Honey is not vegan. It is an animal product, it came from the inside of an animal that produced it, not for you to sweeten your tea, but for a baby bee to live and grow on. Using honey or products made with beeswax are not on the vegan menu.

What is it that should trace the insuperable line? ...The question is not, Can they reason? nor Can they talk? but, Can they suffer?

~Jeremy Bentham (1748-1832)

Can you really ask what reason Pythagoras had for abstaining from flesh? For my part I rather wonder both by what accident and in what state of soul or mind the first man did so, touched his mouth to gore and brought his lips to the flesh of a dead creature, he who set forth tables of dead, stale bodies and ventured to call food and nourishment the parts that had a little before bellowed and cried, moved and lived.

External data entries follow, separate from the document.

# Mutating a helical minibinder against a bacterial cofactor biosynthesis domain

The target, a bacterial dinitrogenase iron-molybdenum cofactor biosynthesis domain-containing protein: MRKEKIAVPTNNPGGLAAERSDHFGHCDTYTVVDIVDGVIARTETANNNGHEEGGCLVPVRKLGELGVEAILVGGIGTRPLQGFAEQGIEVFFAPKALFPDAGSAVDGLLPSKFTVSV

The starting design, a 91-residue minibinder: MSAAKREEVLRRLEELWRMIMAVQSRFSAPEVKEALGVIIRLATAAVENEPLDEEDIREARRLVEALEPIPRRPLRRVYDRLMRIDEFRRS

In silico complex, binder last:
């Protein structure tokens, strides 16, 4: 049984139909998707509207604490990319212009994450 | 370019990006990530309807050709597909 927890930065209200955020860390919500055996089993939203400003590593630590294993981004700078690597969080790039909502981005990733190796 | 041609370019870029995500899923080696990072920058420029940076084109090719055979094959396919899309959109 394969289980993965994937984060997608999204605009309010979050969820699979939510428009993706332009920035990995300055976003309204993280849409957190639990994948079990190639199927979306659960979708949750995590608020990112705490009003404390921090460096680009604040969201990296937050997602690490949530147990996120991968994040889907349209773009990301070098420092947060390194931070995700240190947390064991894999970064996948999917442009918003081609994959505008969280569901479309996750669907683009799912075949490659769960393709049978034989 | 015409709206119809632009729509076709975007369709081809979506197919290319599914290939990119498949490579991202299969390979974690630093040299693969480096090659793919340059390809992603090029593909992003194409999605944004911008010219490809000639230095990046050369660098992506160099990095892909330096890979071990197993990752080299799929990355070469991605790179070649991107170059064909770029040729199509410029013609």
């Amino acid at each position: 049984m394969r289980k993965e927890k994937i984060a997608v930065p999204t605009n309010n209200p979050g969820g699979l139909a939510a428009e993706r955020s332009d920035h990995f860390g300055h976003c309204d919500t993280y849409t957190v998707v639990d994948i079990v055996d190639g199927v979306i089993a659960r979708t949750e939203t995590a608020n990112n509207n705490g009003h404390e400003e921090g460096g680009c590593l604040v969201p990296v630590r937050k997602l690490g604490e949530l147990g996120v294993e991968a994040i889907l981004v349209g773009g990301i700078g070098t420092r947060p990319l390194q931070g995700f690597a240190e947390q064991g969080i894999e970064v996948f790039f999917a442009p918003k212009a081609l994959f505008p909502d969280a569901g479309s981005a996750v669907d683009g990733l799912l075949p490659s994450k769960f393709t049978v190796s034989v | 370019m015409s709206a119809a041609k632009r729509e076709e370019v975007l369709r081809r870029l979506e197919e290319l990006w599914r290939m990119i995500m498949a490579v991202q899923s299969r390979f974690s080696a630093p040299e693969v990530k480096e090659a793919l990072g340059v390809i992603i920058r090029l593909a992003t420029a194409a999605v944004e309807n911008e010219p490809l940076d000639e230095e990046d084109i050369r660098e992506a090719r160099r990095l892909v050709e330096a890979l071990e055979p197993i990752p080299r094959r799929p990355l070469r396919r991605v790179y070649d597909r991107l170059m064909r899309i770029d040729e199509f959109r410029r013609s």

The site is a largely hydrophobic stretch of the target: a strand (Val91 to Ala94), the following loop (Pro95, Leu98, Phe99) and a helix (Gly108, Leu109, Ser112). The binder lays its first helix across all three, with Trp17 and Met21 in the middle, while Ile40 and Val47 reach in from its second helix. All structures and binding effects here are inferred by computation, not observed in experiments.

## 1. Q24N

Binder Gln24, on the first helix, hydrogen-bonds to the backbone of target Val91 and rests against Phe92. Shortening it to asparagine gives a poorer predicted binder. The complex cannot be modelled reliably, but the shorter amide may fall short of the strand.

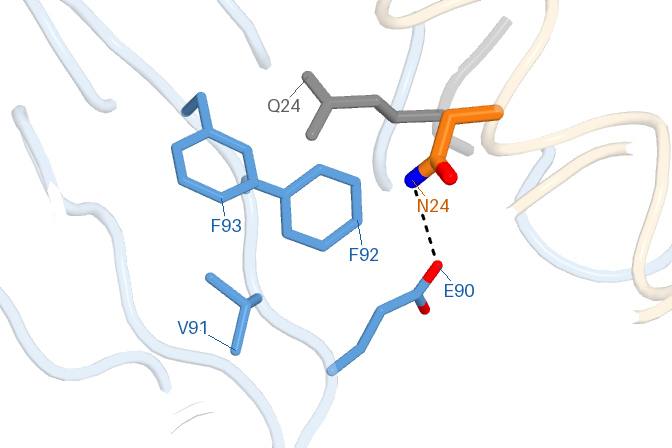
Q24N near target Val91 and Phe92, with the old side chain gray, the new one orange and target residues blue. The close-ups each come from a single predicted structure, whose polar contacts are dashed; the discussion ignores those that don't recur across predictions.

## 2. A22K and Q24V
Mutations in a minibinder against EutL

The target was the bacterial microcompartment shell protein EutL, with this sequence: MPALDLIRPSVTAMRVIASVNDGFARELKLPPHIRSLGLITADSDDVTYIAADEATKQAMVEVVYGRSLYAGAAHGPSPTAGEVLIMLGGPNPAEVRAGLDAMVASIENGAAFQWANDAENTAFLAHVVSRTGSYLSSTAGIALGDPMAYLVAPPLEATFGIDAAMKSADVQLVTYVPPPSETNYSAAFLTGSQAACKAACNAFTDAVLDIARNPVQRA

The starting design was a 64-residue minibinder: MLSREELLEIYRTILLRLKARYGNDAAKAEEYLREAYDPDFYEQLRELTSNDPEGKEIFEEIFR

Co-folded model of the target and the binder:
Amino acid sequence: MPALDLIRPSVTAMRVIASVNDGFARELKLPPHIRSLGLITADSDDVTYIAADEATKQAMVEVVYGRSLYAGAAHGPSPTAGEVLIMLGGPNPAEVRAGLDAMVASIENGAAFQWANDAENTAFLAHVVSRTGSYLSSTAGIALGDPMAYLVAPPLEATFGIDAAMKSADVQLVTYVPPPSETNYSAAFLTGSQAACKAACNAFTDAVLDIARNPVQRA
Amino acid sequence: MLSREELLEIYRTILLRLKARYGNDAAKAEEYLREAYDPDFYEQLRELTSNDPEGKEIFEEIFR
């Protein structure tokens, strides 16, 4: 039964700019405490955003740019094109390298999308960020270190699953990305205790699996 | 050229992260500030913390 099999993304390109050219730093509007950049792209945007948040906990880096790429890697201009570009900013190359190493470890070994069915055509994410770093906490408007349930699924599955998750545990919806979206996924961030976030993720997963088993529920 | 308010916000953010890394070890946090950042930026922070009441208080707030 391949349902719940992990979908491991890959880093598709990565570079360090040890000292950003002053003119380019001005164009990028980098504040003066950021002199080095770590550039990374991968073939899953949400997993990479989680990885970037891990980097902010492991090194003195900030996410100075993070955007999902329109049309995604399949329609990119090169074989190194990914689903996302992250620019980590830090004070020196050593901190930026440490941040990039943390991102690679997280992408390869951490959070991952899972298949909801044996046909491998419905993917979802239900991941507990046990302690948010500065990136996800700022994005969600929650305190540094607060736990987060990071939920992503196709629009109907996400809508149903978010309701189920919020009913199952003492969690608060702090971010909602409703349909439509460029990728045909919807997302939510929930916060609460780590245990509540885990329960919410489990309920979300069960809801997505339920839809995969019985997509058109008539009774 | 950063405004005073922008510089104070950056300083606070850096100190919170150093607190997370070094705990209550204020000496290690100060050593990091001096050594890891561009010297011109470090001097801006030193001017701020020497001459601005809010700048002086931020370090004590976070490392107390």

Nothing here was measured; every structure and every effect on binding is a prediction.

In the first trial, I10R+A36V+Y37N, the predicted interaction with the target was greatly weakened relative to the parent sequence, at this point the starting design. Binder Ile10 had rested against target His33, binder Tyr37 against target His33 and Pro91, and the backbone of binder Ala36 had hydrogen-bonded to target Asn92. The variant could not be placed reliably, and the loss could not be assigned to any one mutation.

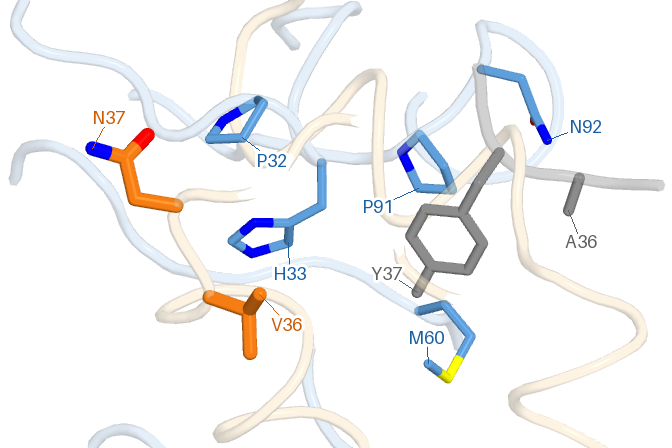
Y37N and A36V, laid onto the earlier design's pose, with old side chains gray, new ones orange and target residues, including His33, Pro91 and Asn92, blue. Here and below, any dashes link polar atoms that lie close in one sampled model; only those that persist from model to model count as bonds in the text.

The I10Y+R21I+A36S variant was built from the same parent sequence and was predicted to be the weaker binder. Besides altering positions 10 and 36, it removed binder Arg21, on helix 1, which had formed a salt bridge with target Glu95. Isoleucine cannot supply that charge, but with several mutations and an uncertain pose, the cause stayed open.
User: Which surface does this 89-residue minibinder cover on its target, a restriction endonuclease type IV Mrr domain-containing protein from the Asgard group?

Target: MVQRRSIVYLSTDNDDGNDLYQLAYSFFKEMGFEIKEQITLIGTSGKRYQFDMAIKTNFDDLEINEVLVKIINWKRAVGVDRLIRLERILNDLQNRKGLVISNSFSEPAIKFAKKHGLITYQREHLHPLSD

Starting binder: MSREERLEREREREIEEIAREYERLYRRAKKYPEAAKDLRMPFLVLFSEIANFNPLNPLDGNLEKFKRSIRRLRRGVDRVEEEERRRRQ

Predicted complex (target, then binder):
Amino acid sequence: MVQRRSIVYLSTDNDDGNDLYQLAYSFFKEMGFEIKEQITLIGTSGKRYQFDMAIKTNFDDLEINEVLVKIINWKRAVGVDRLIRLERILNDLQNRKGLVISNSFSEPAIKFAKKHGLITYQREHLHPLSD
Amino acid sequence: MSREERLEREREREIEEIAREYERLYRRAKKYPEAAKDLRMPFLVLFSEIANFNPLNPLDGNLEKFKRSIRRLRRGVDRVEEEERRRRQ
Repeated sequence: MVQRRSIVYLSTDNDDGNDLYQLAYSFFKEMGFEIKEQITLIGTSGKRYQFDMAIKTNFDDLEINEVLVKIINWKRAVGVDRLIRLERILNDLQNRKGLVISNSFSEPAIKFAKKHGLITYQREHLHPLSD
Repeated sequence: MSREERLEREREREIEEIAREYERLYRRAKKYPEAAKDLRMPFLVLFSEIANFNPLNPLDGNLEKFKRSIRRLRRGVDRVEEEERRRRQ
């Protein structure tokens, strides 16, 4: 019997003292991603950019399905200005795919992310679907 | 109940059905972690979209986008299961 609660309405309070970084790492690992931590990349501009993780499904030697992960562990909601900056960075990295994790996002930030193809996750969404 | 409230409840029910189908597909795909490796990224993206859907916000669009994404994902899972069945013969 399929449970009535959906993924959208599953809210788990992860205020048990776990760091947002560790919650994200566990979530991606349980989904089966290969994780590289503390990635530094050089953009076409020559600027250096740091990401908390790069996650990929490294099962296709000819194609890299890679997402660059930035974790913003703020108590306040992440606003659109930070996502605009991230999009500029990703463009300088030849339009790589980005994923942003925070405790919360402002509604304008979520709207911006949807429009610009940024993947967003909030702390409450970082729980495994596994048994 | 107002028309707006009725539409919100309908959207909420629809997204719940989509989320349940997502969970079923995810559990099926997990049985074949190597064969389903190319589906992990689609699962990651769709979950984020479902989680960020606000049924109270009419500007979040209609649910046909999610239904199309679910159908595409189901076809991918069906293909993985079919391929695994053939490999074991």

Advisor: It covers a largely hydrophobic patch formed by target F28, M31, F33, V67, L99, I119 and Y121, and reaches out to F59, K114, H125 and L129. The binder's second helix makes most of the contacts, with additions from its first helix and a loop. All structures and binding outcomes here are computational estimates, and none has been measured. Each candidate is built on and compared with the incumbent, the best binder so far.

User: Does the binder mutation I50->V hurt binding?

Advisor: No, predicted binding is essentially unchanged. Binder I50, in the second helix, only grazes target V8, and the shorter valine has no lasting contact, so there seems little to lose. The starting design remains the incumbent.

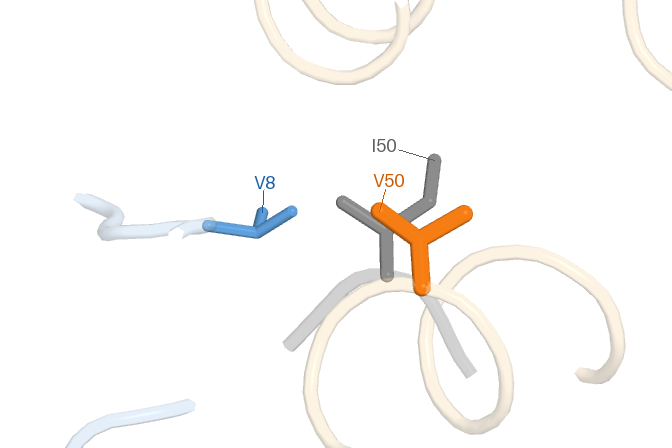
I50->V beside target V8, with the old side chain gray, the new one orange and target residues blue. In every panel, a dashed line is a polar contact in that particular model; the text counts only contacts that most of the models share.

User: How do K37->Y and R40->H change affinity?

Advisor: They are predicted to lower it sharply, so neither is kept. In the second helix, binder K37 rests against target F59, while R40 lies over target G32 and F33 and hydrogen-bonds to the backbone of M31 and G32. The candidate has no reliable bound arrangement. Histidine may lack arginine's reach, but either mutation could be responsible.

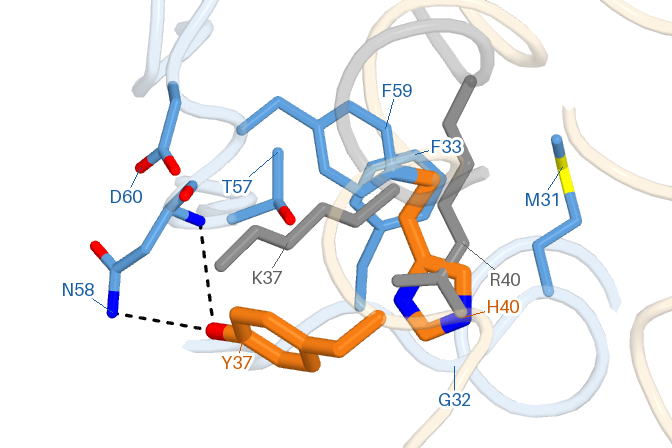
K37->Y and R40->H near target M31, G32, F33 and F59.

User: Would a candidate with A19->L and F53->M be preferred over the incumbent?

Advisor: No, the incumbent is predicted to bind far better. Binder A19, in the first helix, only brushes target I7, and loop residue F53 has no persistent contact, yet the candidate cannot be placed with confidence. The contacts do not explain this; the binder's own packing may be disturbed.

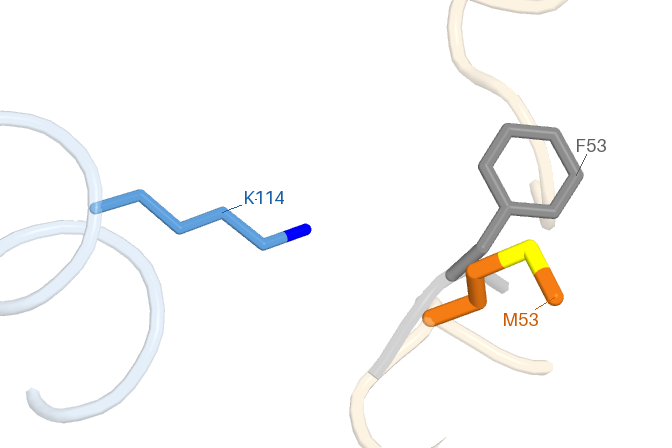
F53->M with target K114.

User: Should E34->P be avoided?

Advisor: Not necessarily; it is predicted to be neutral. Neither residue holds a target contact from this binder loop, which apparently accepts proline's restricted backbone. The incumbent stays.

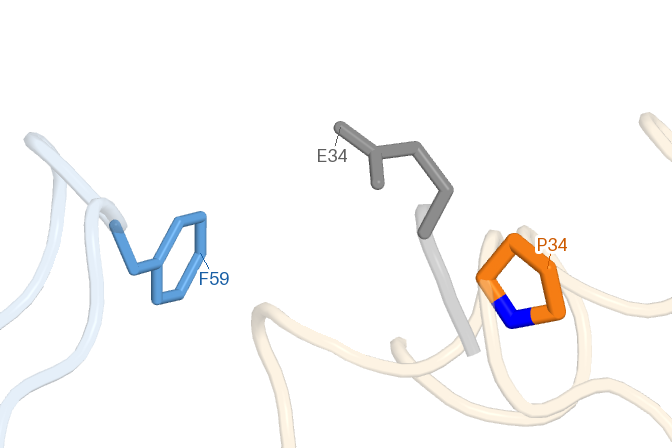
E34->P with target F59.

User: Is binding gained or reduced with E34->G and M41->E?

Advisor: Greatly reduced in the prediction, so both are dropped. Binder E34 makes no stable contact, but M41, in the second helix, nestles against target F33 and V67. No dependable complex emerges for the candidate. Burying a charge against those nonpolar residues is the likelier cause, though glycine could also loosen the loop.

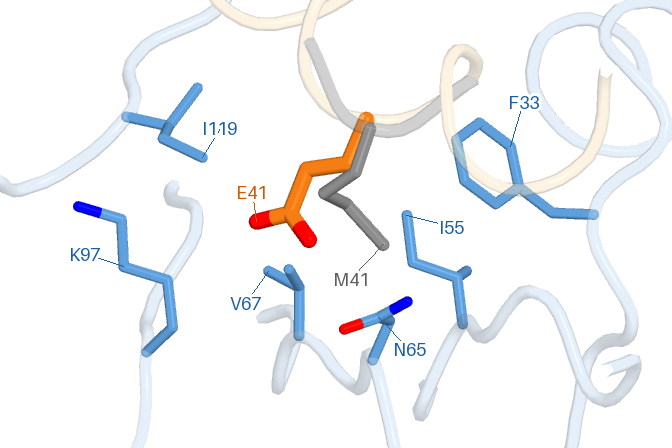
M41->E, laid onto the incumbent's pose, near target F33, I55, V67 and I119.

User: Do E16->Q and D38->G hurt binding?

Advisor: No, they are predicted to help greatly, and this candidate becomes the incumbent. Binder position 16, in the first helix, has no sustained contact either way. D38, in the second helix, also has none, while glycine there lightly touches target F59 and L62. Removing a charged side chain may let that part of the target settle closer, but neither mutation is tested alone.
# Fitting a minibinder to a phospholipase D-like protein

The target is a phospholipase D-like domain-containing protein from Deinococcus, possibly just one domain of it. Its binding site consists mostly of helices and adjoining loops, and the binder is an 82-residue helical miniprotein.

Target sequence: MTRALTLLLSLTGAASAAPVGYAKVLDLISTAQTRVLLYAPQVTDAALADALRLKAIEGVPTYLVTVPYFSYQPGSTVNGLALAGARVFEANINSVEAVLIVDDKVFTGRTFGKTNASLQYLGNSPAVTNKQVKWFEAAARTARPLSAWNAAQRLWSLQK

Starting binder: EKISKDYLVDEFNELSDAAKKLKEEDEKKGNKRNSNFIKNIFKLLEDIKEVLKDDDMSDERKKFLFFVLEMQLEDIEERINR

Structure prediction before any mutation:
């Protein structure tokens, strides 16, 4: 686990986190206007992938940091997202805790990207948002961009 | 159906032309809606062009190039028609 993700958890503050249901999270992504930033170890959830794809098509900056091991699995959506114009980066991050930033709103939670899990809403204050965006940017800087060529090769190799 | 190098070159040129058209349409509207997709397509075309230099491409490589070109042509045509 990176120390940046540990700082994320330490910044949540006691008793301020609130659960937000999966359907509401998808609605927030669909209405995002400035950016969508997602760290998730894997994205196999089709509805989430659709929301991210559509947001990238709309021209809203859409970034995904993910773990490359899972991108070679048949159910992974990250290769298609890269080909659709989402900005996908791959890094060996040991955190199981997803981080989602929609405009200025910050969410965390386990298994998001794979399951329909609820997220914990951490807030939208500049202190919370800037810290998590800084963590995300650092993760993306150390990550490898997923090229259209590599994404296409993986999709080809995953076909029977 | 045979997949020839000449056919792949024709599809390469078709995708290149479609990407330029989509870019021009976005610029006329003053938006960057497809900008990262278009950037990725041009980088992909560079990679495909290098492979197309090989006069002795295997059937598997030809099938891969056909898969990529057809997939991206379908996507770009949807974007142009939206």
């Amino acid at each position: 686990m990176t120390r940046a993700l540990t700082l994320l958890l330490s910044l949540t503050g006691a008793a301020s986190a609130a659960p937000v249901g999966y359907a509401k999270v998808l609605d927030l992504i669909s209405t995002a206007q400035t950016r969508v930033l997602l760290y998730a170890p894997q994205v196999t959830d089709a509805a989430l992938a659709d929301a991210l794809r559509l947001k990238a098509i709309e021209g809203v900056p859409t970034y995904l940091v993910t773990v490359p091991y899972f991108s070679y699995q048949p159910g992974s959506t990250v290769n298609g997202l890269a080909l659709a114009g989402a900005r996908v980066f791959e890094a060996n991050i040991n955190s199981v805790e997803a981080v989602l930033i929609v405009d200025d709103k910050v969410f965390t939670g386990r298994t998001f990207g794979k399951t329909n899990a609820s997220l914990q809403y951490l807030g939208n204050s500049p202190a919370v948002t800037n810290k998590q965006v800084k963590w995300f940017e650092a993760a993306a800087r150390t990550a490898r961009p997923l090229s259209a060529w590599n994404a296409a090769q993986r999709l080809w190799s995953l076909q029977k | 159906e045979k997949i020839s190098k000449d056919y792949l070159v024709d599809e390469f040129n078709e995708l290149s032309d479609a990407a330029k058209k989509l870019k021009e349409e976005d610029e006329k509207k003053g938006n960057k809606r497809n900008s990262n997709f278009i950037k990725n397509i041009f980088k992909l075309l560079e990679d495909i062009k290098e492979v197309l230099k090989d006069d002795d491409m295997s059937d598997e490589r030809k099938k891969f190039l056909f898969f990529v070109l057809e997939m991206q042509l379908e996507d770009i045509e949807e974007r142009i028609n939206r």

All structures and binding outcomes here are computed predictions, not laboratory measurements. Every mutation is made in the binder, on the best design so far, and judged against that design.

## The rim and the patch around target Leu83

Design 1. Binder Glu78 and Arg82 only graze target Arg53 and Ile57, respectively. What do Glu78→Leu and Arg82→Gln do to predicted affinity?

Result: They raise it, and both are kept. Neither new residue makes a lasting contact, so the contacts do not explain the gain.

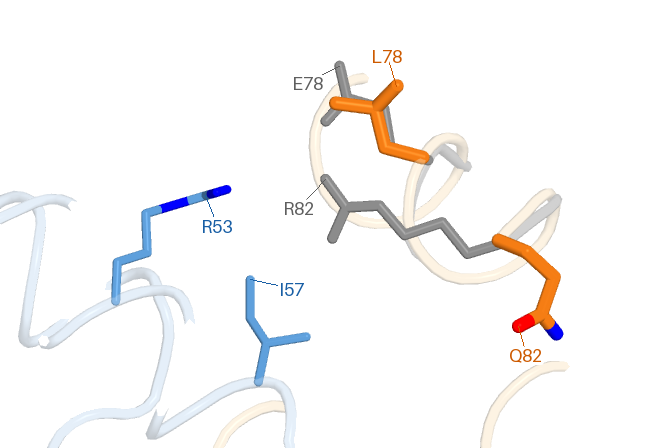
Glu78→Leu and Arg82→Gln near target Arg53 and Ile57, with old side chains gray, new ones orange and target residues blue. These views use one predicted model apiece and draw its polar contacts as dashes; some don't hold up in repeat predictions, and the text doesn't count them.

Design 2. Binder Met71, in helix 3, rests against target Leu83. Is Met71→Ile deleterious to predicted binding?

How could his eyes endure the slaughter when throats were slit and hides flayed and limbs torn from limb? How could his nose endure the stench? How was it that the pollution did not turn away his taste, which made contact with the sores of others and sucked juices and serums from mortal wounds?

It is certainly not lions and wolves that we eat out of self-defense; on the contrary, we ignore these and slaughter harmless,tame creatures without stings or teeth to harm us, creatures that, I swear, Nature appears to have produced for the sake of their beauty and grace.

But nothing abashed us, not the flower-like like tinting of the flesh, not the persuasiveness of the harmonious voice, not the cleanliness of their habits or the unusual intelligence that may be found in the poor wretches.

No, for the sake of a little flesh we deprive them of sun, of light, of the duration of life to which they are entitled by birth and being.~Plutarch

I abhor vivisection. It should at least be curbed. Better, it should be abolished. I know of no achievement through vivisection, no scientific discovery, that could not have been obtained without such barbarism and cruelty. The whole thing is evil.~Charles Mayo (founder of the Mayo Clinic)

Truly man is the king of beasts, for his brutality exceeds them. We live by the death of others. We are burial places.~Leonardo Da Vinci

DO NOT BREED OR BUY WHILE SHELTER PETS DIE!